The Commission said the merger must meet public interest conditions to protect jobs, promote inclusion, and support local content.
"The Commission is of the view that the proposed transaction is unlikely to substantially lessen or prevent competition in any market," the Commission said in a statement on Wednesday.
"However, in recognition of the important role played by the Target Group within the broader audiovisual ecosystem in South Africa, and to address public interest concerns raised by various stakeholders, the Commission has recommended approval of the merger subject to a number of conditions," it said.

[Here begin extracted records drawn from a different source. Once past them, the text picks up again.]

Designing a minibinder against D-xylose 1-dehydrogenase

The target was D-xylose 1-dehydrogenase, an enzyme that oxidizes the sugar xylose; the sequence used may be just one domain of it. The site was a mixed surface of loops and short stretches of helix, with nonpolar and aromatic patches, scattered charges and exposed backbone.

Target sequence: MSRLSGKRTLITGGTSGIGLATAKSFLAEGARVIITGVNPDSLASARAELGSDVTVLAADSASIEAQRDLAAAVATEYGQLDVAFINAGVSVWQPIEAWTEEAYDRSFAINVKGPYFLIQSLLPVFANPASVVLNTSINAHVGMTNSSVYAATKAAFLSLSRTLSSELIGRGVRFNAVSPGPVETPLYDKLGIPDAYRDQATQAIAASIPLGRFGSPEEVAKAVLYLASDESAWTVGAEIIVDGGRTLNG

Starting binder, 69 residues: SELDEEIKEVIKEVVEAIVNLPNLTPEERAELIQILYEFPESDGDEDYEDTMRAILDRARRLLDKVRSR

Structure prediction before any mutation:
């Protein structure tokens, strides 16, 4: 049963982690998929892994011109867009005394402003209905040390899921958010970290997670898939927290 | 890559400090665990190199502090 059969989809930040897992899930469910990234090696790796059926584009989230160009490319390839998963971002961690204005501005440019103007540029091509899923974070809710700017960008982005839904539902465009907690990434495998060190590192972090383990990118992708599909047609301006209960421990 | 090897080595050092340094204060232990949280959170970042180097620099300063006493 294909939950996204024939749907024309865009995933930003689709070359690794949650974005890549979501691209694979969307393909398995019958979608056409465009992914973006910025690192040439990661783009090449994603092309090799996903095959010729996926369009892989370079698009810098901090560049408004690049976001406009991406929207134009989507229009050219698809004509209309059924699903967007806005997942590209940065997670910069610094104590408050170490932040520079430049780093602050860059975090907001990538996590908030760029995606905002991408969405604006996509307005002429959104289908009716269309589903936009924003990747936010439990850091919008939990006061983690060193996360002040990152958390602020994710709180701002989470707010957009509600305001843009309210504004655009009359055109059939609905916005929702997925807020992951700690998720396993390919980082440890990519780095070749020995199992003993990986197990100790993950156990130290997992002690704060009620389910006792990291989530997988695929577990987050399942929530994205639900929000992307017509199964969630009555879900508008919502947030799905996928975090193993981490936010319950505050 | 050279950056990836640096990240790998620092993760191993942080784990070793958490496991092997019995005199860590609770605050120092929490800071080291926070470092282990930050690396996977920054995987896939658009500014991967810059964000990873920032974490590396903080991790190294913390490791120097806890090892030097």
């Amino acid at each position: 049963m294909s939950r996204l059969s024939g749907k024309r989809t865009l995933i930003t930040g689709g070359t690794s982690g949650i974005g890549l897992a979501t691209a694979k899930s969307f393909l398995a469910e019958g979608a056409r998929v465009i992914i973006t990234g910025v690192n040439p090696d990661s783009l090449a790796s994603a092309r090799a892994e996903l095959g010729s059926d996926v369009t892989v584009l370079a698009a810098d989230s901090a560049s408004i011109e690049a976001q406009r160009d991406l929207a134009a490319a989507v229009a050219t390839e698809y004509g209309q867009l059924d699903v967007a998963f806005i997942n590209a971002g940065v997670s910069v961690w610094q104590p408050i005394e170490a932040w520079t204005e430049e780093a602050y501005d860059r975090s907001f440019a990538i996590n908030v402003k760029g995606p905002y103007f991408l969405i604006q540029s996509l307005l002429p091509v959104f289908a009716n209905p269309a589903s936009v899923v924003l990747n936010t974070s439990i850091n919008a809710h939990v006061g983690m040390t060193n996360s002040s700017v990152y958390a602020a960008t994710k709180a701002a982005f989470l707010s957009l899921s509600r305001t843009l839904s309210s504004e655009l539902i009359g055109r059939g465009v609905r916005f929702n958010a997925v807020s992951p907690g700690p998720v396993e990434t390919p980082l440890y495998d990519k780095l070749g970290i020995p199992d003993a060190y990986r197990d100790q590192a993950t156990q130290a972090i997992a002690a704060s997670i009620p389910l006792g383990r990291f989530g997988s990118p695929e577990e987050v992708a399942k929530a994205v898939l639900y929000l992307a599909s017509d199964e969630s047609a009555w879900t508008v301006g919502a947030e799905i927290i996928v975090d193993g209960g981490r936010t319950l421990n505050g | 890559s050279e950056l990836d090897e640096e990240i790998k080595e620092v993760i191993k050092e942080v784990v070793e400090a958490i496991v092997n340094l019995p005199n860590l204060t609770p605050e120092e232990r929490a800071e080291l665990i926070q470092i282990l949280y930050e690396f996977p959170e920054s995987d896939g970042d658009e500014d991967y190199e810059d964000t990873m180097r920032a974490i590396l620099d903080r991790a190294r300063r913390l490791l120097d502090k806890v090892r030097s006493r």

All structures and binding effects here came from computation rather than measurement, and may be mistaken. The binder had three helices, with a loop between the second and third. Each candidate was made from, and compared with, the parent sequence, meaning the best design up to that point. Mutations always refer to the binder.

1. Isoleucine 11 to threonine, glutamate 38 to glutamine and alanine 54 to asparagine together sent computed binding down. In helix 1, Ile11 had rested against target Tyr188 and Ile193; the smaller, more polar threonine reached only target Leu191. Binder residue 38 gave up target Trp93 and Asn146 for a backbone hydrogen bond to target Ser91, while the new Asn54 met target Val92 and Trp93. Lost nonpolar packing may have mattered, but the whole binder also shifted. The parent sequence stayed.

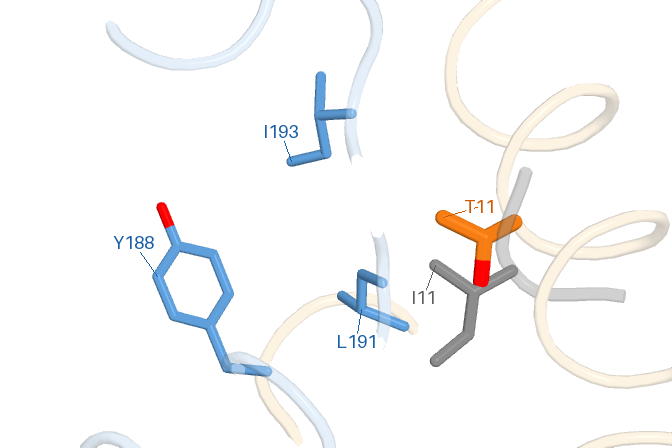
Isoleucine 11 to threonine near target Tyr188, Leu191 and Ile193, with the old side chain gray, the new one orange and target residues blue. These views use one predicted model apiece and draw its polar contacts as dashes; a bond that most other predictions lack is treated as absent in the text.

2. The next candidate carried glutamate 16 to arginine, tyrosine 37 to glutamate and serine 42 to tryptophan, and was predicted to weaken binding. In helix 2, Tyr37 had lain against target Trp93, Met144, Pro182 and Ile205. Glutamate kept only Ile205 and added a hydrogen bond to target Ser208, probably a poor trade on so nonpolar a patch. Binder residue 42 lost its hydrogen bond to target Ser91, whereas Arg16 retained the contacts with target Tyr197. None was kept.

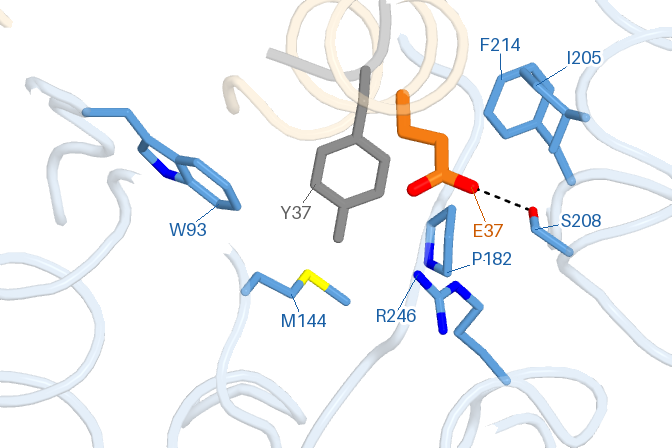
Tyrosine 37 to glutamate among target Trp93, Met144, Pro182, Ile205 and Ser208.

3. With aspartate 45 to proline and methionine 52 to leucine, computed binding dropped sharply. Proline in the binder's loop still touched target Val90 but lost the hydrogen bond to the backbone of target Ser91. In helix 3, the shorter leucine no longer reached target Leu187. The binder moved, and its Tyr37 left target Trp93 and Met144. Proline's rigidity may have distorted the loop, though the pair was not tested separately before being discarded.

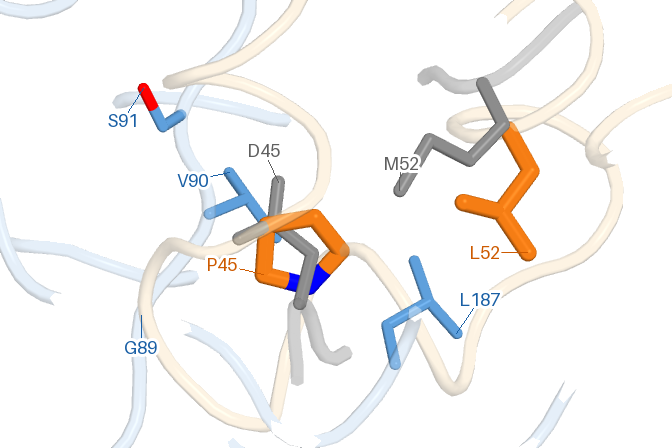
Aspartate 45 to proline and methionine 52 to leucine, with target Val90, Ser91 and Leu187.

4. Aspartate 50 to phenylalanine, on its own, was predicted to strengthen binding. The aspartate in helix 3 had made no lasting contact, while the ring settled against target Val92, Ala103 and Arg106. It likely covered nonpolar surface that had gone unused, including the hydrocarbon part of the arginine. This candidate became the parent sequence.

"Including but not limited to, addressing employment concerns, an increase in the shareholding of historically disadvantaged persons (HDPs) and workers in Orbicom and LicenceCo, supplier development commitments, the merged entity’s continued operation from South Africa, plurality of television news, and export promotion."

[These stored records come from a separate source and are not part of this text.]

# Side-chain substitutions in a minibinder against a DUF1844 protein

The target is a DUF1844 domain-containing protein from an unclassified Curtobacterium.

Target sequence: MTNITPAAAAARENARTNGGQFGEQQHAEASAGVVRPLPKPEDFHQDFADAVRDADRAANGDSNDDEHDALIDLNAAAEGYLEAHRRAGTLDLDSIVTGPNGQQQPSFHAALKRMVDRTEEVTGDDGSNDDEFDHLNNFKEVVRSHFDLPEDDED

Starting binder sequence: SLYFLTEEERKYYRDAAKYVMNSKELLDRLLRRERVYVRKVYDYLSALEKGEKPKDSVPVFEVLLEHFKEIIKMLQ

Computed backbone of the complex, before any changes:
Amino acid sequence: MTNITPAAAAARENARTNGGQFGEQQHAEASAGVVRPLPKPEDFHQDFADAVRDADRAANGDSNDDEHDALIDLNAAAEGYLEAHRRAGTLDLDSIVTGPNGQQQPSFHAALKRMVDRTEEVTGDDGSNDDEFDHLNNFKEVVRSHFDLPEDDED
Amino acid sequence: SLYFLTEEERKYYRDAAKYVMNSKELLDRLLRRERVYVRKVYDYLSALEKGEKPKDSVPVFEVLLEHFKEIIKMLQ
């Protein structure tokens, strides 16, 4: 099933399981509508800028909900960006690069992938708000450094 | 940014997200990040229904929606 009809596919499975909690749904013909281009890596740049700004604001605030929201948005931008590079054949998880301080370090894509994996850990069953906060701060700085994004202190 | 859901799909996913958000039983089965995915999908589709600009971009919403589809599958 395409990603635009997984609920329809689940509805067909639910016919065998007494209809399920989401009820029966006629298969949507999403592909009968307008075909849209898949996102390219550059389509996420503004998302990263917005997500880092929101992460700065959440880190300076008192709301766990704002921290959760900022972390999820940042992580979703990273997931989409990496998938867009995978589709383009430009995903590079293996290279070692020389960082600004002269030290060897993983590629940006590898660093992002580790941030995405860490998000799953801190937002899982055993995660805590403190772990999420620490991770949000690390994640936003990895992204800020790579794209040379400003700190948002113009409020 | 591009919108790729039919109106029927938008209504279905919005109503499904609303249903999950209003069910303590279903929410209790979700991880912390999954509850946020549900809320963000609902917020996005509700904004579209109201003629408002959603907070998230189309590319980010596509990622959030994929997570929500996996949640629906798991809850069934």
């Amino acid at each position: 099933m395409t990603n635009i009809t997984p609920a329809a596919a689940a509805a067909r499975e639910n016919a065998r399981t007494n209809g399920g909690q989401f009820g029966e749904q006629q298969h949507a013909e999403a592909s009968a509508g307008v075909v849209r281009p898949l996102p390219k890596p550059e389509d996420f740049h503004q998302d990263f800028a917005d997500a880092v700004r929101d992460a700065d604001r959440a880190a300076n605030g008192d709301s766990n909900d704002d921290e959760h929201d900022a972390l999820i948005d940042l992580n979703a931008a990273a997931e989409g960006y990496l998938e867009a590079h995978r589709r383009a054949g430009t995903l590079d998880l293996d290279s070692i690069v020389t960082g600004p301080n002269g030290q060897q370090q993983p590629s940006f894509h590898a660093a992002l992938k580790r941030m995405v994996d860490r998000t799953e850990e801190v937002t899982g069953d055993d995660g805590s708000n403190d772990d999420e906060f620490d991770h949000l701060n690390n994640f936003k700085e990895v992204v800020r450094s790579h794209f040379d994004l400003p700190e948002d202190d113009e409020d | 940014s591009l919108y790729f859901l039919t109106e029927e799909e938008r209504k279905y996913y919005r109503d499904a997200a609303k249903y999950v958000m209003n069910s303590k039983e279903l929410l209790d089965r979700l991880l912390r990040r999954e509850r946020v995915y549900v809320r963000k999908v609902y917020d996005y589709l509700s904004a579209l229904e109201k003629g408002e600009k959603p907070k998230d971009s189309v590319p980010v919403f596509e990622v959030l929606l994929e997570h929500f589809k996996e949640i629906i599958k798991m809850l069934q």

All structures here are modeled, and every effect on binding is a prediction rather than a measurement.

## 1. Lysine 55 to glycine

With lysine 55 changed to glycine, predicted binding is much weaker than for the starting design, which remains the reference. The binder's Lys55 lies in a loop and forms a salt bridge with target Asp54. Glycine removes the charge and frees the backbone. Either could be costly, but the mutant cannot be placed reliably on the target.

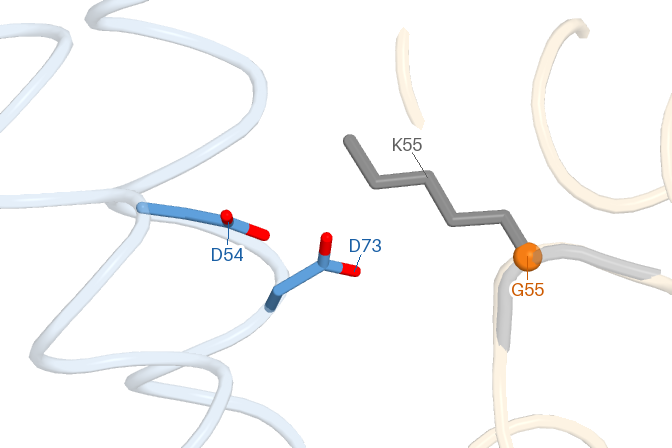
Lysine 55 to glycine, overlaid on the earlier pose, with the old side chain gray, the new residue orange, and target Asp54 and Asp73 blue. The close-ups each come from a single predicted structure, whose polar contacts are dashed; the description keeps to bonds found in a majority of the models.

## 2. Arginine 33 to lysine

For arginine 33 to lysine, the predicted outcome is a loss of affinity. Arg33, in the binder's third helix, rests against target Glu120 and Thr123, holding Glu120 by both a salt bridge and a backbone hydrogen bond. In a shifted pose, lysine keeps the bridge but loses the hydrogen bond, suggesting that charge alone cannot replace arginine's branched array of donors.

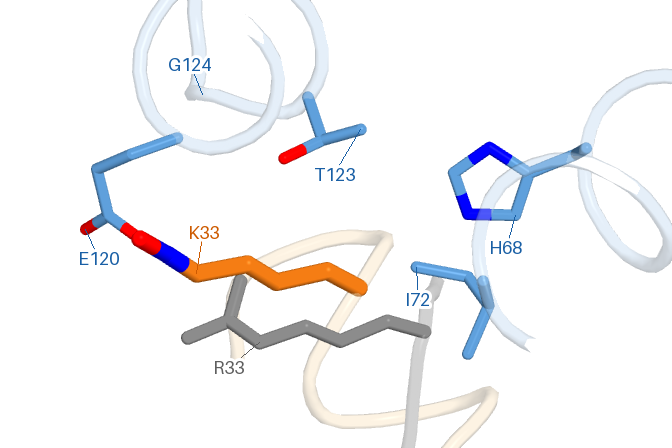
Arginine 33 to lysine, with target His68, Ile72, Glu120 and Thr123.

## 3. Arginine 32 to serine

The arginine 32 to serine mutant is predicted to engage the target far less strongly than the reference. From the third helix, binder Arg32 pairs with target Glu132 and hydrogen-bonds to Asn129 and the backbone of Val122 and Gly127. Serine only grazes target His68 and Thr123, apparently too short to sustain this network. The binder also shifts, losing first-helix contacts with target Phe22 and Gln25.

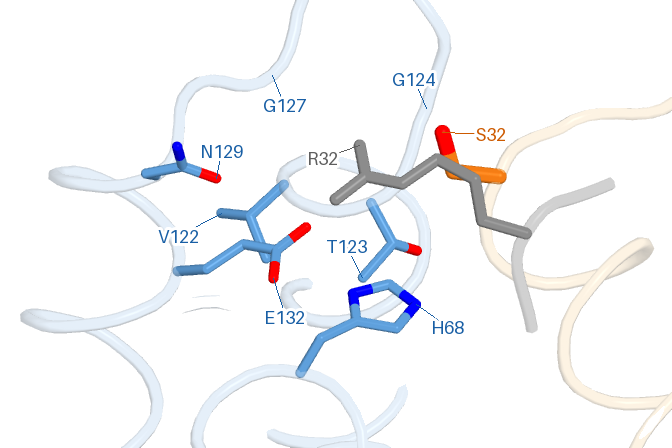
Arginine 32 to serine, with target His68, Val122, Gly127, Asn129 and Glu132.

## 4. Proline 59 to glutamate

The recommendation follows the Commission’s investigation of a large merger notification received on September 30, 2024.
According to reports, Canal+ proposed an all-cash offer of R125 per share, valuing MultiChoice at around R55 billion.
The statement added that merger parties have agreed to a moratorium on retrenchments for a period of three years following the merger implementation.
"The merger parties have agreed to a moratorium on retrenchments for a period of three years following the merger implementation date. The merger parties have also committed that the majority of LicenceCo’s shareholders will be HDPs and workers.
"Moreover, the parties have agreed to continue certain corporate social responsibility initiatives such as skills development in the audiovisual industry and sports development," the statement added.
The Commission also stressed that "Canal+ has undertaken that MCG will remain incorporated and headquartered in South Africa, endeavour to promote exports, and will pursue a secondary inward listing on the securities exchange operated by the JSE Limited".
"The parties have agreed that LicenceCo will continue to procure local news content for DStv and will ensure the diversity of the news content it broadcasts," the Commission said.
"The total value of all the public interest commitments advanced by the merger parties (based on past spend by MCG) is projected at a total amount of approximately R26 billion over the next three years".
The Commission noted that its role was to "assess and ultimately make a recommendation," adding that the matter is now before the Tribunal for final determination.